Return each entry word for word, without its pictures.

[Opening Extracted data section]

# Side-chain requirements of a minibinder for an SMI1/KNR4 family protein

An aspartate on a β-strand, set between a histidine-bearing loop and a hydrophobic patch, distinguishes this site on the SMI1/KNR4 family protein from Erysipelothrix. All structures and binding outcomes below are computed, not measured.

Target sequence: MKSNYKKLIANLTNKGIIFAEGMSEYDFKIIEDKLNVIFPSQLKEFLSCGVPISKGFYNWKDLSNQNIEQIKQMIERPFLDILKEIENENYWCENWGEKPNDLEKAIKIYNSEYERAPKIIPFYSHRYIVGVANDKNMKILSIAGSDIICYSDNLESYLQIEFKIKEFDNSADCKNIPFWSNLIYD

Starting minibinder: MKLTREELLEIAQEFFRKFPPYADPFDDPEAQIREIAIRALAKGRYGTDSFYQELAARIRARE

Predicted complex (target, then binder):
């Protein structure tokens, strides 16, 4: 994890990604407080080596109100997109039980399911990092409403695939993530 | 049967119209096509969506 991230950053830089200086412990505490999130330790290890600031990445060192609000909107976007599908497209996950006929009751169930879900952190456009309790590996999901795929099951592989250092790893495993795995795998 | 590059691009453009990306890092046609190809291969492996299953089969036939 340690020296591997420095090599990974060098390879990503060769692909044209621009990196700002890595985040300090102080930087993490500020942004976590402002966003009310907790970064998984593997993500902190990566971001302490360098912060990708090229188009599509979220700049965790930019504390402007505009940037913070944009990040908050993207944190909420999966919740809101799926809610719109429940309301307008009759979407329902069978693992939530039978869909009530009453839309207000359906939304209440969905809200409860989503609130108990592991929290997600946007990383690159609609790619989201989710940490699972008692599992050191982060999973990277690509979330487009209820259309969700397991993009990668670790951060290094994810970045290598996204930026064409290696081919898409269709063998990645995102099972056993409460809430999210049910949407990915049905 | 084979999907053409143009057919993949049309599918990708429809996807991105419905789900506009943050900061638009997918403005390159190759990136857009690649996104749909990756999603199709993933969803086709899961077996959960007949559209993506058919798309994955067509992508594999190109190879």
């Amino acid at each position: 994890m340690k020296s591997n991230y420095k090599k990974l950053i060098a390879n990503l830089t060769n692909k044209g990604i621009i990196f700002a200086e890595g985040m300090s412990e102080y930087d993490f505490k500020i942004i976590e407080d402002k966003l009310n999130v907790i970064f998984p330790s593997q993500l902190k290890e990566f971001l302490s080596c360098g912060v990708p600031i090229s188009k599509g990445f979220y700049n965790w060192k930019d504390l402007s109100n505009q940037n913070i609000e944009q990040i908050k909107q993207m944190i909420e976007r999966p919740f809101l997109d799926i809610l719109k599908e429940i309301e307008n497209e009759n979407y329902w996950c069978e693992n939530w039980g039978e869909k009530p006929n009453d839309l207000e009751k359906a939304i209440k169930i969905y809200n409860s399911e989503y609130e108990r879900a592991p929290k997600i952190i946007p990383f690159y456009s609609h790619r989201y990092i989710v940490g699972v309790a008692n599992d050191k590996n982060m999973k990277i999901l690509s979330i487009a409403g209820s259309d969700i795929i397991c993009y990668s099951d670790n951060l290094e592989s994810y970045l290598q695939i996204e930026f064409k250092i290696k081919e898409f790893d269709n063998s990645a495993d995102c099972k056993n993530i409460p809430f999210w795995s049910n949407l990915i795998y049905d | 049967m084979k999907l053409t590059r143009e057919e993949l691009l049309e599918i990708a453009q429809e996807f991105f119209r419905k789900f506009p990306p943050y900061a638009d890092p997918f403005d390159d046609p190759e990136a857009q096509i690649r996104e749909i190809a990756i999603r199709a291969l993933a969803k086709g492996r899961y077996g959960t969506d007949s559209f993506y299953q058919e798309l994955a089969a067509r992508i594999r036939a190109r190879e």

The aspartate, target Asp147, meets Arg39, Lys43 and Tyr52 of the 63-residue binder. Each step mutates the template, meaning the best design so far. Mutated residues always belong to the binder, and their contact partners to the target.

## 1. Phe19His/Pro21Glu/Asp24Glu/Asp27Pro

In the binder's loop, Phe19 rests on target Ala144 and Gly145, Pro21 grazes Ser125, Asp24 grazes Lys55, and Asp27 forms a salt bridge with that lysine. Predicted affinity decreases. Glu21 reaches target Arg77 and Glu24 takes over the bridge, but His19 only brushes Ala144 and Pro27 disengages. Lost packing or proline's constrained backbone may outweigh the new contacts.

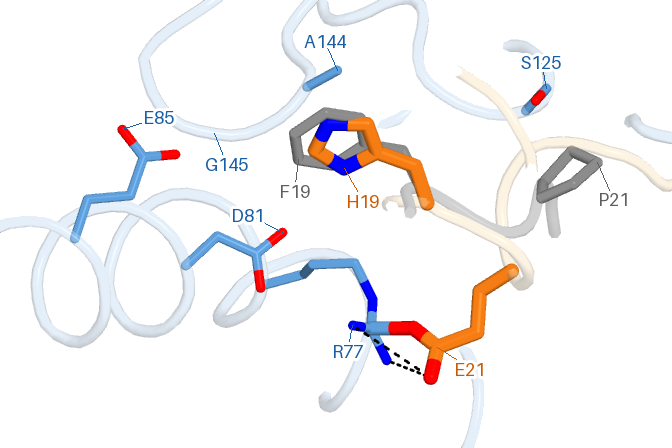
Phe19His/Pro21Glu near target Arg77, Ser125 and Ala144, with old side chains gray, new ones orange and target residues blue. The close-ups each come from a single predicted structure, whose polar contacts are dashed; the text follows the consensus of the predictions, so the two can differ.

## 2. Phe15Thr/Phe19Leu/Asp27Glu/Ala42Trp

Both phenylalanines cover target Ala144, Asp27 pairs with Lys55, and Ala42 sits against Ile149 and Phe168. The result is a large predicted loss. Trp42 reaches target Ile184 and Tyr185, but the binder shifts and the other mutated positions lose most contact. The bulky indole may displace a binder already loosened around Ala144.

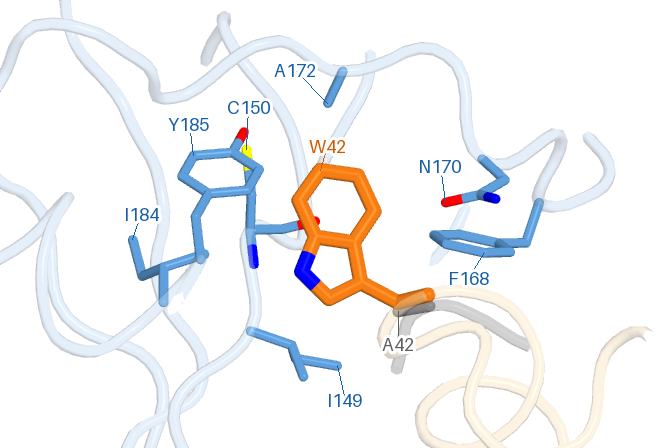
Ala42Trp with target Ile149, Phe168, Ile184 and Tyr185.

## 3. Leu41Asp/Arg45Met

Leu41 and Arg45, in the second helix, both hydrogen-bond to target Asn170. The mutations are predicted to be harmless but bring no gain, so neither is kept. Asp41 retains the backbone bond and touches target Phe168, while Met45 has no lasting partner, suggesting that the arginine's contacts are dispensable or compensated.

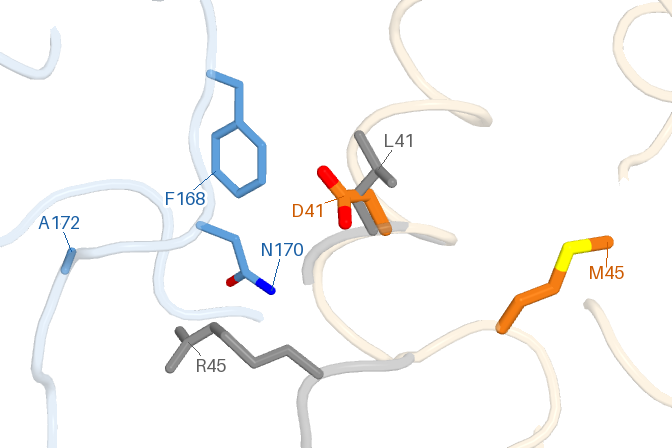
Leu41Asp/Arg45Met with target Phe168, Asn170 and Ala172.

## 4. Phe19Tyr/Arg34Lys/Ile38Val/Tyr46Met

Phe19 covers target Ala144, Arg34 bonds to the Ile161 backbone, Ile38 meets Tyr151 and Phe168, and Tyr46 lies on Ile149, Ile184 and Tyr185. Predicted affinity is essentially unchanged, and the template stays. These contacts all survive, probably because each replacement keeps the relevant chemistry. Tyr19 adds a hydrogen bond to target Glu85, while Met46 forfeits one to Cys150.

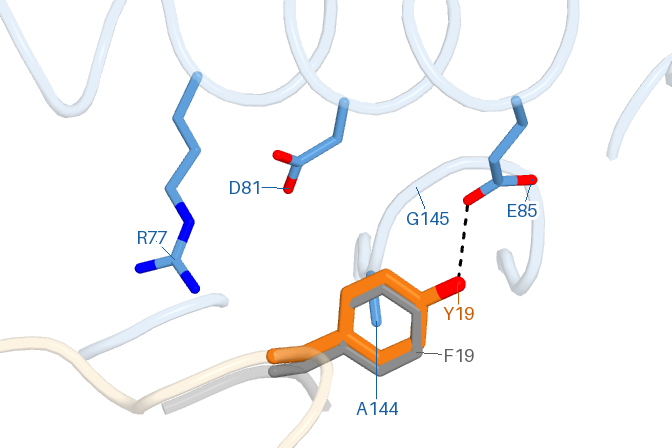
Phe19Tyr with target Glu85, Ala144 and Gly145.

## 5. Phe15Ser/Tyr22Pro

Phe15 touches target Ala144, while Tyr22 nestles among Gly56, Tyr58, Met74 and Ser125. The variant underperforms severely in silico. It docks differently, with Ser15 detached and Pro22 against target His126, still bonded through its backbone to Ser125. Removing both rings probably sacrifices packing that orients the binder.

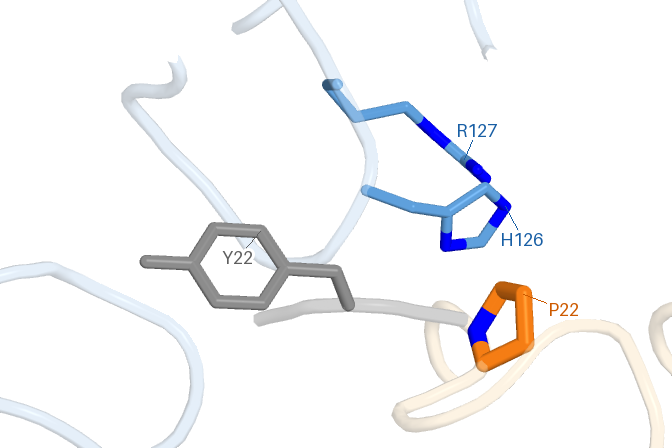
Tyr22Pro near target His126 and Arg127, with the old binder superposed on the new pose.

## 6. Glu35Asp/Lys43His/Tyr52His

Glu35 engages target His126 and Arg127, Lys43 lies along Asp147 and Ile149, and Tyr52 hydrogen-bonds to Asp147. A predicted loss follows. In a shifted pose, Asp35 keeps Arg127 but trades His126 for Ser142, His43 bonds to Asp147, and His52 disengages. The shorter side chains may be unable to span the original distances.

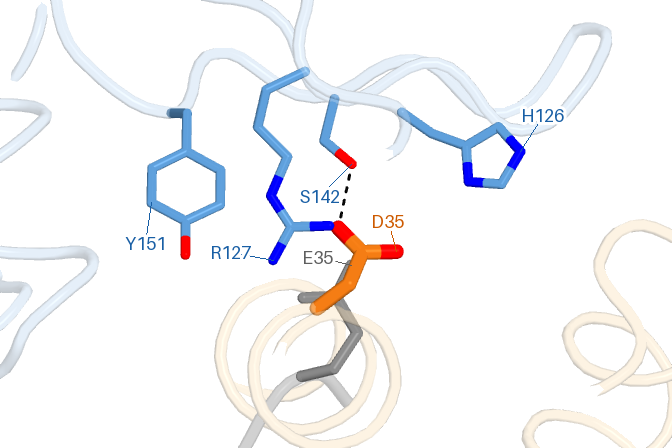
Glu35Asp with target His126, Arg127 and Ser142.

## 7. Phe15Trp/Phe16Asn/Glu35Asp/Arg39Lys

[Closing Extracted data section]

Output below:
# Side-chain requirements of a minibinder for an SMI1/KNR4 family protein

An aspartate on a β-strand, set between a histidine-bearing loop and a hydrophobic patch, distinguishes this site on the SMI1/KNR4 family protein from Erysipelothrix. All structures and binding outcomes below are computed, not measured.

Target sequence: MKSNYKKLIANLTNKGIIFAEGMSEYDFKIIEDKLNVIFPSQLKEFLSCGVPISKGFYNWKDLSNQNIEQIKQMIERPFLDILKEIENENYWCENWGEKPNDLEKAIKIYNSEYERAPKIIPFYSHRYIVGVANDKNMKILSIAGSDIICYSDNLESYLQIEFKIKEFDNSADCKNIPFWSNLIYD

Starting minibinder: MKLTREELLEIAQEFFRKFPPYADPFDDPEAQIREIAIRALAKGRYGTDSFYQELAARIRARE

Predicted complex (target, then binder):
């Protein structure tokens, strides 16, 4: 994890990604407080080596109100997109039980399911990092409403695939993530 | 049967119209096509969506 991230950053830089200086412990505490999130330790290890600031990445060192609000909107976007599908497209996950006929009751169930879900952190456009309790590996999901795929099951592989250092790893495993795995795998 | 590059691009453009990306890092046609190809291969492996299953089969036939 340690020296591997420095090599990974060098390879990503060769692909044209621009990196700002890595985040300090102080930087993490500020942004976590402002966003009310907790970064998984593997993500902190990566971001302490360098912060990708090229188009599509979220700049965790930019504390402007505009940037913070944009990040908050993207944190909420999966919740809101799926809610719109429940309301307008009759979407329902069978693992939530039978869909009530009453839309207000359906939304209440969905809200409860989503609130108990592991929290997600946007990383690159609609790619989201989710940490699972008692599992050191982060999973990277690509979330487009209820259309969700397991993009990668670790951060290094994810970045290598996204930026064409290696081919898409269709063998990645995102099972056993409460809430999210049910949407990915049905 | 084979999907053409143009057919993949049309599918990708429809996807991105419905789900506009943050900061638009997918403005390159190759990136857009690649996104749909990756999603199709993933969803086709899961077996959960007949559209993506058919798309994955067509992508594999190109190879």
């Amino acid at each position: 994890m340690k020296s591997n991230y420095k090599k990974l950053i060098a390879n990503l830089t060769n692909k044209g990604i621009i990196f700002a200086e890595g985040m300090s412990e102080y930087d993490f505490k500020i942004i976590e407080d402002k966003l009310n999130v907790i970064f998984p330790s593997q993500l902190k290890e990566f971001l302490s080596c360098g912060v990708p600031i090229s188009k599509g990445f979220y700049n965790w060192k930019d504390l402007s109100n505009q940037n913070i609000e944009q990040i908050k909107q993207m944190i909420e976007r999966p919740f809101l997109d799926i809610l719109k599908e429940i309301e307008n497209e009759n979407y329902w996950c069978e693992n939530w039980g039978e869909k009530p006929n009453d839309l207000e009751k359906a939304i209440k169930i969905y809200n409860s399911e989503y609130e108990r879900a592991p929290k997600i952190i946007p990383f690159y456009s609609h790619r989201y990092i989710v940490g699972v309790a008692n599992d050191k590996n982060m999973k990277i999901l690509s979330i487009a409403g209820s259309d969700i795929i397991c993009y990668s099951d670790n951060l290094e592989s994810y970045l290598q695939i996204e930026f064409k250092i290696k081919e898409f790893d269709n063998s990645a495993d995102c099972k056993n993530i409460p809430f999210w795995s049910n949407l990915i795998y049905d | 049967m084979k999907l053409t590059r143009e057919e993949l691009l049309e599918i990708a453009q429809e996807f991105f119209r419905k789900f506009p990306p943050y900061a638009d890092p997918f403005d390159d046609p190759e990136a857009q096509i690649r996104e749909i190809a990756i999603r199709a291969l993933a969803k086709g492996r899961y077996g959960t969506d007949s559209f993506y299953q058919e798309l994955a089969a067509r992508i594999r036939a190109r190879e």

The aspartate, target Asp147, meets Arg39, Lys43 and Tyr52 of the 63-residue binder. Each step mutates the template, meaning the best design so far. Mutated residues always belong to the binder, and their contact partners to the target.

## 1. Phe19His/Pro21Glu/Asp24Glu/Asp27Pro

In the binder's loop, Phe19 rests on target Ala144 and Gly145, Pro21 grazes Ser125, Asp24 grazes Lys55, and Asp27 forms a salt bridge with that lysine. Predicted affinity decreases. Glu21 reaches target Arg77 and Glu24 takes over the bridge, but His19 only brushes Ala144 and Pro27 disengages. Lost packing or proline's constrained backbone may outweigh the new contacts.

Phe19His/Pro21Glu near target Arg77, Ser125 and Ala144, with old side chains gray, new ones orange and target residues blue. The close-ups each come from a single predicted structure, whose polar contacts are dashed; the text follows the consensus of the predictions, so the two can differ.

## 2. Phe15Thr/Phe19Leu/Asp27Glu/Ala42Trp

Both phenylalanines cover target Ala144, Asp27 pairs with Lys55, and Ala42 sits against Ile149 and Phe168. The result is a large predicted loss. Trp42 reaches target Ile184 and Tyr185, but the binder shifts and the other mutated positions lose most contact. The bulky indole may displace a binder already loosened around Ala144.

Ala42Trp with target Ile149, Phe168, Ile184 and Tyr185.

## 3. Leu41Asp/Arg45Met

Leu41 and Arg45, in the second helix, both hydrogen-bond to target Asn170. The mutations are predicted to be harmless but bring no gain, so neither is kept. Asp41 retains the backbone bond and touches target Phe168, while Met45 has no lasting partner, suggesting that the arginine's contacts are dispensable or compensated.

Leu41Asp/Arg45Met with target Phe168, Asn170 and Ala172.

## 4. Phe19Tyr/Arg34Lys/Ile38Val/Tyr46Met

Phe19 covers target Ala144, Arg34 bonds to the Ile161 backbone, Ile38 meets Tyr151 and Phe168, and Tyr46 lies on Ile149, Ile184 and Tyr185. Predicted affinity is essentially unchanged, and the template stays. These contacts all survive, probably because each replacement keeps the relevant chemistry. Tyr19 adds a hydrogen bond to target Glu85, while Met46 forfeits one to Cys150.

Phe19Tyr with target Glu85, Ala144 and Gly145.

## 5. Phe15Ser/Tyr22Pro

Phe15 touches target Ala144, while Tyr22 nestles among Gly56, Tyr58, Met74 and Ser125. The variant underperforms severely in silico. It docks differently, with Ser15 detached and Pro22 against target His126, still bonded through its backbone to Ser125. Removing both rings probably sacrifices packing that orients the binder.

Tyr22Pro near target His126 and Arg127, with the old binder superposed on the new pose.

## 6. Glu35Asp/Lys43His/Tyr52His

Glu35 engages target His126 and Arg127, Lys43 lies along Asp147 and Ile149, and Tyr52 hydrogen-bonds to Asp147. A predicted loss follows. In a shifted pose, Asp35 keeps Arg127 but trades His126 for Ser142, His43 bonds to Asp147, and His52 disengages. The shorter side chains may be unable to span the original distances.

Glu35Asp with target His126, Arg127 and Ser142.

## 7. Phe15Trp/Phe16Asn/Glu35Asp/Arg39Lys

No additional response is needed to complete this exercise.